Stored records:
————————
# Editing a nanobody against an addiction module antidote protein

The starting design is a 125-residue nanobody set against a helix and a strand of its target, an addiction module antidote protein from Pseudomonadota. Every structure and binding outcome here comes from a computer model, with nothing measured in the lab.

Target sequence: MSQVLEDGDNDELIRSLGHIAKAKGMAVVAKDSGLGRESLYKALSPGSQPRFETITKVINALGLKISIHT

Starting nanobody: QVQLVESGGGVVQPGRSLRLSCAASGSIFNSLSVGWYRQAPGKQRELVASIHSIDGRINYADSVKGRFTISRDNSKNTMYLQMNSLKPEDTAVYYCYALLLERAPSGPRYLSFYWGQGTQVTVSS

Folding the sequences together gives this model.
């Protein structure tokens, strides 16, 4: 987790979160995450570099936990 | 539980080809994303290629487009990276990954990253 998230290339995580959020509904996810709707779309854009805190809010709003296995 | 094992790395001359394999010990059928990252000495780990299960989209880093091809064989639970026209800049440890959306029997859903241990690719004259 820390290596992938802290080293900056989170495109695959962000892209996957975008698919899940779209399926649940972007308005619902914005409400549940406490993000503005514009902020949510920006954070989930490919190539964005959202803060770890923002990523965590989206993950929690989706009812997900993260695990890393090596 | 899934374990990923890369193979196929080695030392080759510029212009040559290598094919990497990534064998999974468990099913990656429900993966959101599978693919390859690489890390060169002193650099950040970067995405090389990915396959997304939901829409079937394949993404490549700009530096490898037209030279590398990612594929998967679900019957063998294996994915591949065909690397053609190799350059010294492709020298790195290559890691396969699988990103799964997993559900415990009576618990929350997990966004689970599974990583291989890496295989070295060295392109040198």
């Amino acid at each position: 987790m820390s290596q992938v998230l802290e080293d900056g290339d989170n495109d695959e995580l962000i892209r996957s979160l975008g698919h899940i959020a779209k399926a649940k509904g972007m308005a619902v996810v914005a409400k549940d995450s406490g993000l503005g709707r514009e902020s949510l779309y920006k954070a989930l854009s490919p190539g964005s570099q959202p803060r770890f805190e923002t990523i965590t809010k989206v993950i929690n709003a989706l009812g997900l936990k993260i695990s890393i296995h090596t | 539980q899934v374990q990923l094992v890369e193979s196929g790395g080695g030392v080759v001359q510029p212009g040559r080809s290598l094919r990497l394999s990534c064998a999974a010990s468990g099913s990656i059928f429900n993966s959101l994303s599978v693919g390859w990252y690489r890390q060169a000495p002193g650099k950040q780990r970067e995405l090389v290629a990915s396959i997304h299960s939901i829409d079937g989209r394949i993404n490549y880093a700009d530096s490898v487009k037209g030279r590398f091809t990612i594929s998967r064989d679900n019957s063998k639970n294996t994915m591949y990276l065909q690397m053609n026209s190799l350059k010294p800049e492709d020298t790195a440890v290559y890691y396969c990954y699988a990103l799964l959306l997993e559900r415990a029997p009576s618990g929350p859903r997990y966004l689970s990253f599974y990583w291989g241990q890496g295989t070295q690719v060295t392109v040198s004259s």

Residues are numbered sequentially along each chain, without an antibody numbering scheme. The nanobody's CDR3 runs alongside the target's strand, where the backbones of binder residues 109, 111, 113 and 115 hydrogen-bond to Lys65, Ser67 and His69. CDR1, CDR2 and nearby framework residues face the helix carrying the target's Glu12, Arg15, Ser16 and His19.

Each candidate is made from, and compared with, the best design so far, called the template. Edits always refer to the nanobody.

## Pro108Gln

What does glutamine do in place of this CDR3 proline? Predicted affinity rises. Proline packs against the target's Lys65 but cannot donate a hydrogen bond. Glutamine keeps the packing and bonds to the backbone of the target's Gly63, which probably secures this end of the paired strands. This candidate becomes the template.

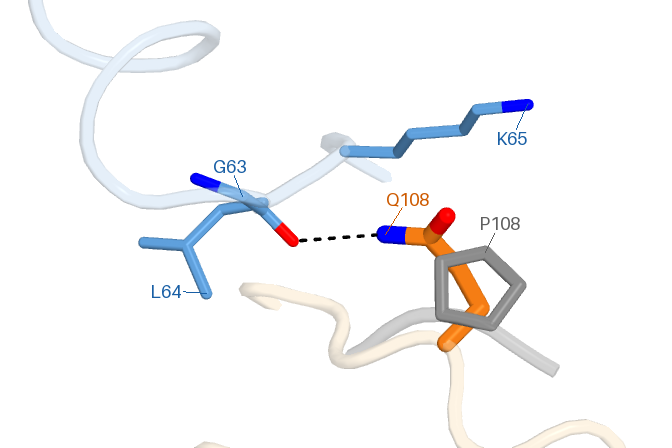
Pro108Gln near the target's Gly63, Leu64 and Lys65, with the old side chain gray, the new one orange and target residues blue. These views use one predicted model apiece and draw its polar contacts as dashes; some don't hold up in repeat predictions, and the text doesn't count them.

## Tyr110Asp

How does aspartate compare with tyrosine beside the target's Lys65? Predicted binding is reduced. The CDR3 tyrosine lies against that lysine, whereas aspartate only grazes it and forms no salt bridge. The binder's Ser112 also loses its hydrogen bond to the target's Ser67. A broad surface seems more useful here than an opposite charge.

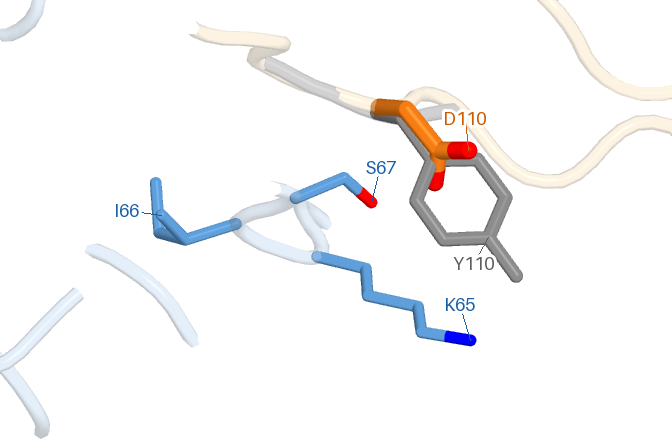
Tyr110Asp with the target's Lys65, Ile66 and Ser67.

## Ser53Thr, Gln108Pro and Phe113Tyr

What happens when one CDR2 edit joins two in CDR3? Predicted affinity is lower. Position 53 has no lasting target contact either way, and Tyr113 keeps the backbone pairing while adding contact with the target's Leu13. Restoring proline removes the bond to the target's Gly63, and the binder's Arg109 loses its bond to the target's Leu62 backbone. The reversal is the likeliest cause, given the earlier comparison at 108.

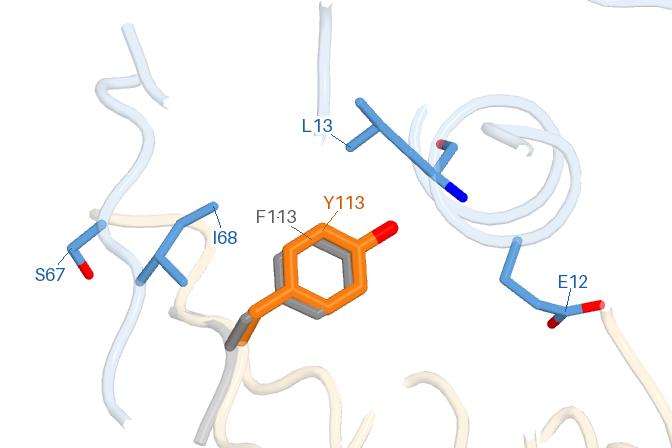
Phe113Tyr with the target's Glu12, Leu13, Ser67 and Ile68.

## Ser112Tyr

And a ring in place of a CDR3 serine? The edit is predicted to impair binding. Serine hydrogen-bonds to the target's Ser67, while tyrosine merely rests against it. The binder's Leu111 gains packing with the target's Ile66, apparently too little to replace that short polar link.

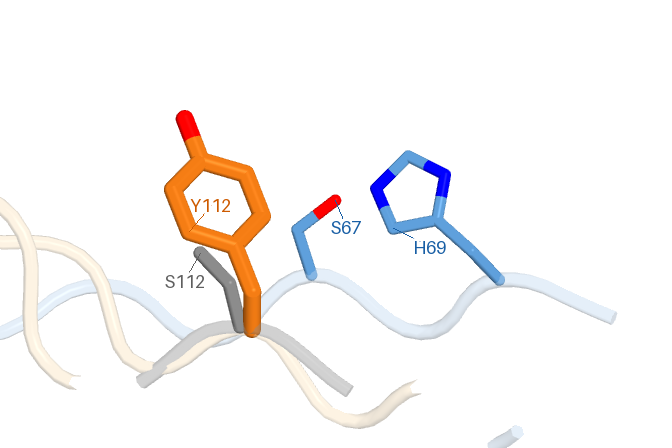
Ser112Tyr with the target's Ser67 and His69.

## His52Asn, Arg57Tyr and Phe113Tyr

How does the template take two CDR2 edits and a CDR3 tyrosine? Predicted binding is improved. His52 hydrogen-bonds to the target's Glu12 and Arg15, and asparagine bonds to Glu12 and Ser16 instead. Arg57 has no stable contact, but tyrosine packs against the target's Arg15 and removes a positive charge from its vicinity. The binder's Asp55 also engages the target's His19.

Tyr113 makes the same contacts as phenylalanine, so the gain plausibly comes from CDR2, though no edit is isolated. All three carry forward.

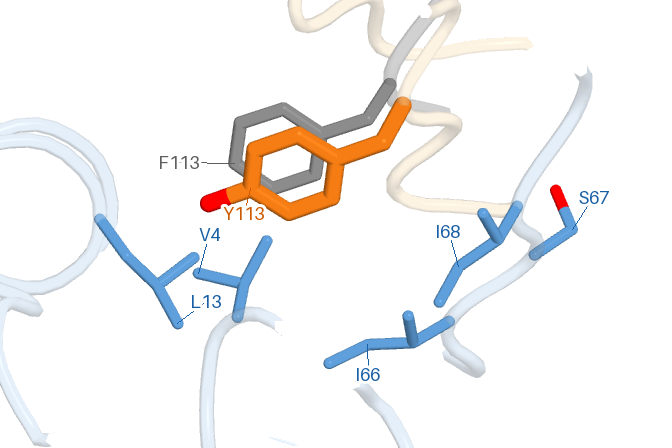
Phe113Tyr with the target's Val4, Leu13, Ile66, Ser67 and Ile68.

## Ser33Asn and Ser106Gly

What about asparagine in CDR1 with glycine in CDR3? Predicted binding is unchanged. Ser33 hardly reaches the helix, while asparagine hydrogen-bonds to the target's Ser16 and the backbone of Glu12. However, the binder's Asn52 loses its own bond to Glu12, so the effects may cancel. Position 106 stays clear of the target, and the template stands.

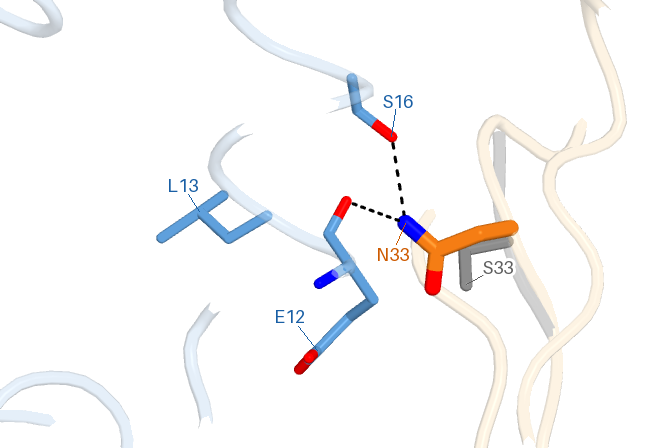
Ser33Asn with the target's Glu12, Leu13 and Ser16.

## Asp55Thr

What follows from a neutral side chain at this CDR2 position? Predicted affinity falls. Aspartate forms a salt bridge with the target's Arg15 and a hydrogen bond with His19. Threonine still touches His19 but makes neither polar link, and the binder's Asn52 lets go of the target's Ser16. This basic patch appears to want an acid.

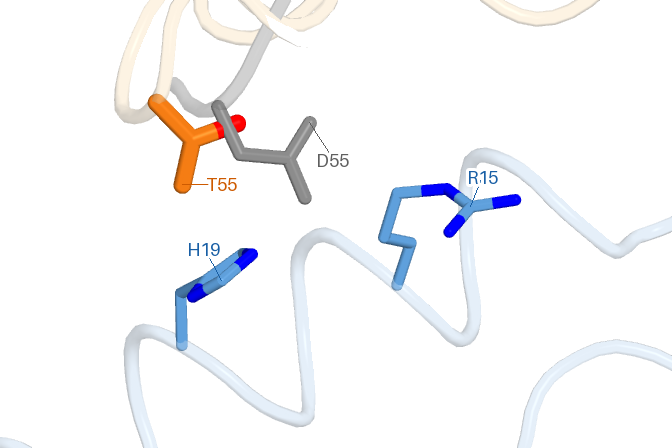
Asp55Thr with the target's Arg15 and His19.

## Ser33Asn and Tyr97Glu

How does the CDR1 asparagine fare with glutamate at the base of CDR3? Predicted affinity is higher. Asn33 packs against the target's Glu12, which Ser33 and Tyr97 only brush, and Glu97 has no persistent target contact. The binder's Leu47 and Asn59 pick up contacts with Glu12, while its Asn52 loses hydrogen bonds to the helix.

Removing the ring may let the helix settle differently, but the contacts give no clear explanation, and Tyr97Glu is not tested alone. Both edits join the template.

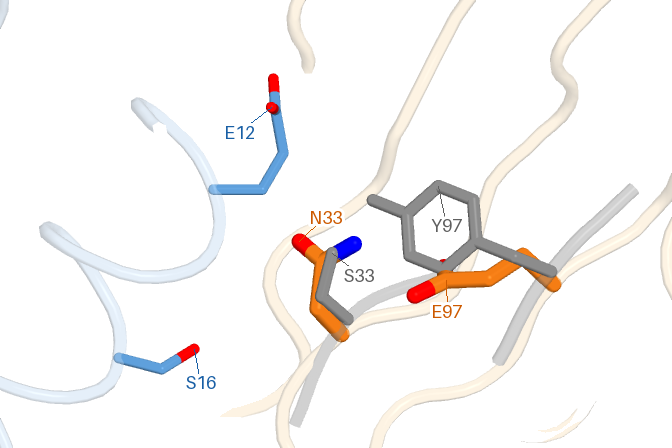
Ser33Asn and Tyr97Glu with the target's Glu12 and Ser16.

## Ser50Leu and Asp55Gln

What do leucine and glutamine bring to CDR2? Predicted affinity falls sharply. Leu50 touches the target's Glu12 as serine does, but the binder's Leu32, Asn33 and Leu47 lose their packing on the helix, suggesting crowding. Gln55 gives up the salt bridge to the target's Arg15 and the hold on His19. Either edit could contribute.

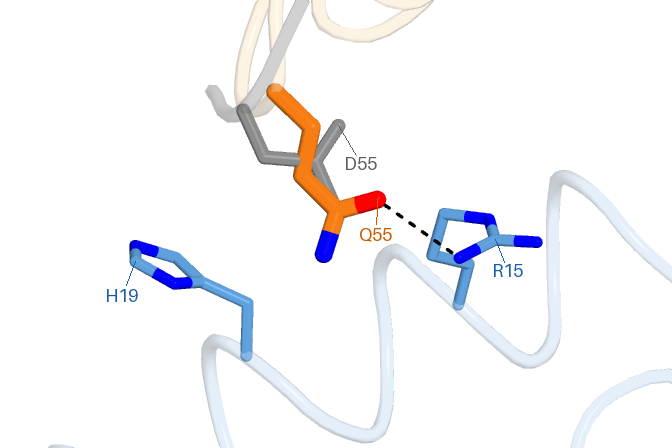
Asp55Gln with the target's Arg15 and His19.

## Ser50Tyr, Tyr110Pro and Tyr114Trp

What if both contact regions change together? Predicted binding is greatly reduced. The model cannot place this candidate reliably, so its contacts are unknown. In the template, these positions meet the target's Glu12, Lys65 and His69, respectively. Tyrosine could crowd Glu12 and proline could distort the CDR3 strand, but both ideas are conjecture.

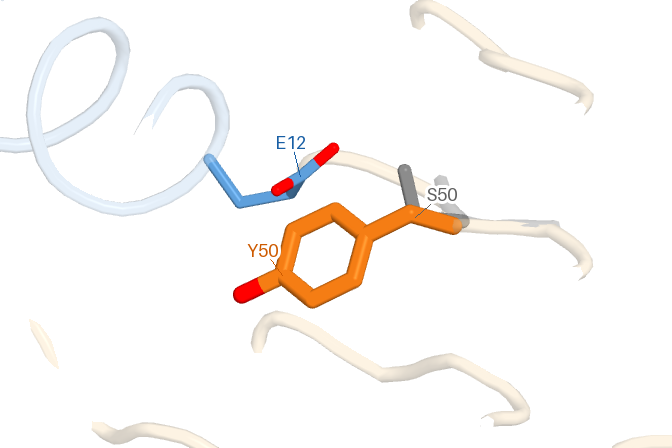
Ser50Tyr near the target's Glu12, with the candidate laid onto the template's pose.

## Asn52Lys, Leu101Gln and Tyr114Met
————————
Reproduce the data above without a single change, please, but without its pictures.

# Editing a nanobody against an addiction module antidote protein

The starting design is a 125-residue nanobody set against a helix and a strand of its target, an addiction module antidote protein from Pseudomonadota. Every structure and binding outcome here comes from a computer model, with nothing measured in the lab.

Target sequence: MSQVLEDGDNDELIRSLGHIAKAKGMAVVAKDSGLGRESLYKALSPGSQPRFETITKVINALGLKISIHT

Starting nanobody: QVQLVESGGGVVQPGRSLRLSCAASGSIFNSLSVGWYRQAPGKQRELVASIHSIDGRINYADSVKGRFTISRDNSKNTMYLQMNSLKPEDTAVYYCYALLLERAPSGPRYLSFYWGQGTQVTVSS

Folding the sequences together gives this model.
């Protein structure tokens, strides 16, 4: 987790979160995450570099936990 | 539980080809994303290629487009990276990954990253 998230290339995580959020509904996810709707779309854009805190809010709003296995 | 094992790395001359394999010990059928990252000495780990299960989209880093091809064989639970026209800049440890959306029997859903241990690719004259 820390290596992938802290080293900056989170495109695959962000892209996957975008698919899940779209399926649940972007308005619902914005409400549940406490993000503005514009902020949510920006954070989930490919190539964005959202803060770890923002990523965590989206993950929690989706009812997900993260695990890393090596 | 899934374990990923890369193979196929080695030392080759510029212009040559290598094919990497990534064998999974468990099913990656429900993966959101599978693919390859690489890390060169002193650099950040970067995405090389990915396959997304939901829409079937394949993404490549700009530096490898037209030279590398990612594929998967679900019957063998294996994915591949065909690397053609190799350059010294492709020298790195290559890691396969699988990103799964997993559900415990009576618990929350997990966004689970599974990583291989890496295989070295060295392109040198």
């Amino acid at each position: 987790m820390s290596q992938v998230l802290e080293d900056g290339d989170n495109d695959e995580l962000i892209r996957s979160l975008g698919h899940i959020a779209k399926a649940k509904g972007m308005a619902v996810v914005a409400k549940d995450s406490g993000l503005g709707r514009e902020s949510l779309y920006k954070a989930l854009s490919p190539g964005s570099q959202p803060r770890f805190e923002t990523i965590t809010k989206v993950i929690n709003a989706l009812g997900l936990k993260i695990s890393i296995h090596t | 539980q899934v374990q990923l094992v890369e193979s196929g790395g080695g030392v080759v001359q510029p212009g040559r080809s290598l094919r990497l394999s990534c064998a999974a010990s468990g099913s990656i059928f429900n993966s959101l994303s599978v693919g390859w990252y690489r890390q060169a000495p002193g650099k950040q780990r970067e995405l090389v290629a990915s396959i997304h299960s939901i829409d079937g989209r394949i993404n490549y880093a700009d530096s490898v487009k037209g030279r590398f091809t990612i594929s998967r064989d679900n019957s063998k639970n294996t994915m591949y990276l065909q690397m053609n026209s190799l350059k010294p800049e492709d020298t790195a440890v290559y890691y396969c990954y699988a990103l799964l959306l997993e559900r415990a029997p009576s618990g929350p859903r997990y966004l689970s990253f599974y990583w291989g241990q890496g295989t070295q690719v060295t392109v040198s004259s």

Residues are numbered sequentially along each chain, without an antibody numbering scheme. The nanobody's CDR3 runs alongside the target's strand, where the backbones of binder residues 109, 111, 113 and 115 hydrogen-bond to Lys65, Ser67 and His69. CDR1, CDR2 and nearby framework residues face the helix carrying the target's Glu12, Arg15, Ser16 and His19.

Each candidate is made from, and compared with, the best design so far, called the template. Edits always refer to the nanobody.

## Pro108Gln

What does glutamine do in place of this CDR3 proline? Predicted affinity rises. Proline packs against the target's Lys65 but cannot donate a hydrogen bond. Glutamine keeps the packing and bonds to the backbone of the target's Gly63, which probably secures this end of the paired strands. This candidate becomes the template.

Pro108Gln near the target's Gly63, Leu64 and Lys65, with the old side chain gray, the new one orange and target residues blue. These views use one predicted model apiece and draw its polar contacts as dashes; some don't hold up in repeat predictions, and the text doesn't count them.

## Tyr110Asp

How does aspartate compare with tyrosine beside the target's Lys65? Predicted binding is reduced. The CDR3 tyrosine lies against that lysine, whereas aspartate only grazes it and forms no salt bridge. The binder's Ser112 also loses its hydrogen bond to the target's Ser67. A broad surface seems more useful here than an opposite charge.

Tyr110Asp with the target's Lys65, Ile66 and Ser67.

## Ser53Thr, Gln108Pro and Phe113Tyr

What happens when one CDR2 edit joins two in CDR3? Predicted affinity is lower. Position 53 has no lasting target contact either way, and Tyr113 keeps the backbone pairing while adding contact with the target's Leu13. Restoring proline removes the bond to the target's Gly63, and the binder's Arg109 loses its bond to the target's Leu62 backbone. The reversal is the likeliest cause, given the earlier comparison at 108.

Phe113Tyr with the target's Glu12, Leu13, Ser67 and Ile68.

## Ser112Tyr

And a ring in place of a CDR3 serine? The edit is predicted to impair binding. Serine hydrogen-bonds to the target's Ser67, while tyrosine merely rests against it. The binder's Leu111 gains packing with the target's Ile66, apparently too little to replace that short polar link.

Ser112Tyr with the target's Ser67 and His69.

## His52Asn, Arg57Tyr and Phe113Tyr

How does the template take two CDR2 edits and a CDR3 tyrosine? Predicted binding is improved. His52 hydrogen-bonds to the target's Glu12 and Arg15, and asparagine bonds to Glu12 and Ser16 instead. Arg57 has no stable contact, but tyrosine packs against the target's Arg15 and removes a positive charge from its vicinity. The binder's Asp55 also engages the target's His19.

Tyr113 makes the same contacts as phenylalanine, so the gain plausibly comes from CDR2, though no edit is isolated. All three carry forward.

Phe113Tyr with the target's Val4, Leu13, Ile66, Ser67 and Ile68.

## Ser33Asn and Ser106Gly

What about asparagine in CDR1 with glycine in CDR3? Predicted binding is unchanged. Ser33 hardly reaches the helix, while asparagine hydrogen-bonds to the target's Ser16 and the backbone of Glu12. However, the binder's Asn52 loses its own bond to Glu12, so the effects may cancel. Position 106 stays clear of the target, and the template stands.

Ser33Asn with the target's Glu12, Leu13 and Ser16.

## Asp55Thr

What follows from a neutral side chain at this CDR2 position? Predicted affinity falls. Aspartate forms a salt bridge with the target's Arg15 and a hydrogen bond with His19. Threonine still touches His19 but makes neither polar link, and the binder's Asn52 lets go of the target's Ser16. This basic patch appears to want an acid.

Asp55Thr with the target's Arg15 and His19.

## Ser33Asn and Tyr97Glu

How does the CDR1 asparagine fare with glutamate at the base of CDR3? Predicted affinity is higher. Asn33 packs against the target's Glu12, which Ser33 and Tyr97 only brush, and Glu97 has no persistent target contact. The binder's Leu47 and Asn59 pick up contacts with Glu12, while its Asn52 loses hydrogen bonds to the helix.

Removing the ring may let the helix settle differently, but the contacts give no clear explanation, and Tyr97Glu is not tested alone. Both edits join the template.

Ser33Asn and Tyr97Glu with the target's Glu12 and Ser16.

## Ser50Leu and Asp55Gln

What do leucine and glutamine bring to CDR2? Predicted affinity falls sharply. Leu50 touches the target's Glu12 as serine does, but the binder's Leu32, Asn33 and Leu47 lose their packing on the helix, suggesting crowding. Gln55 gives up the salt bridge to the target's Arg15 and the hold on His19. Either edit could contribute.

Asp55Gln with the target's Arg15 and His19.

## Ser50Tyr, Tyr110Pro and Tyr114Trp

What if both contact regions change together? Predicted binding is greatly reduced. The model cannot place this candidate reliably, so its contacts are unknown. In the template, these positions meet the target's Glu12, Lys65 and His69, respectively. Tyrosine could crowd Glu12 and proline could distort the CDR3 strand, but both ideas are conjecture.

Ser50Tyr near the target's Glu12, with the candidate laid onto the template's pose.

## Asn52Lys, Leu101Gln and Tyr114Met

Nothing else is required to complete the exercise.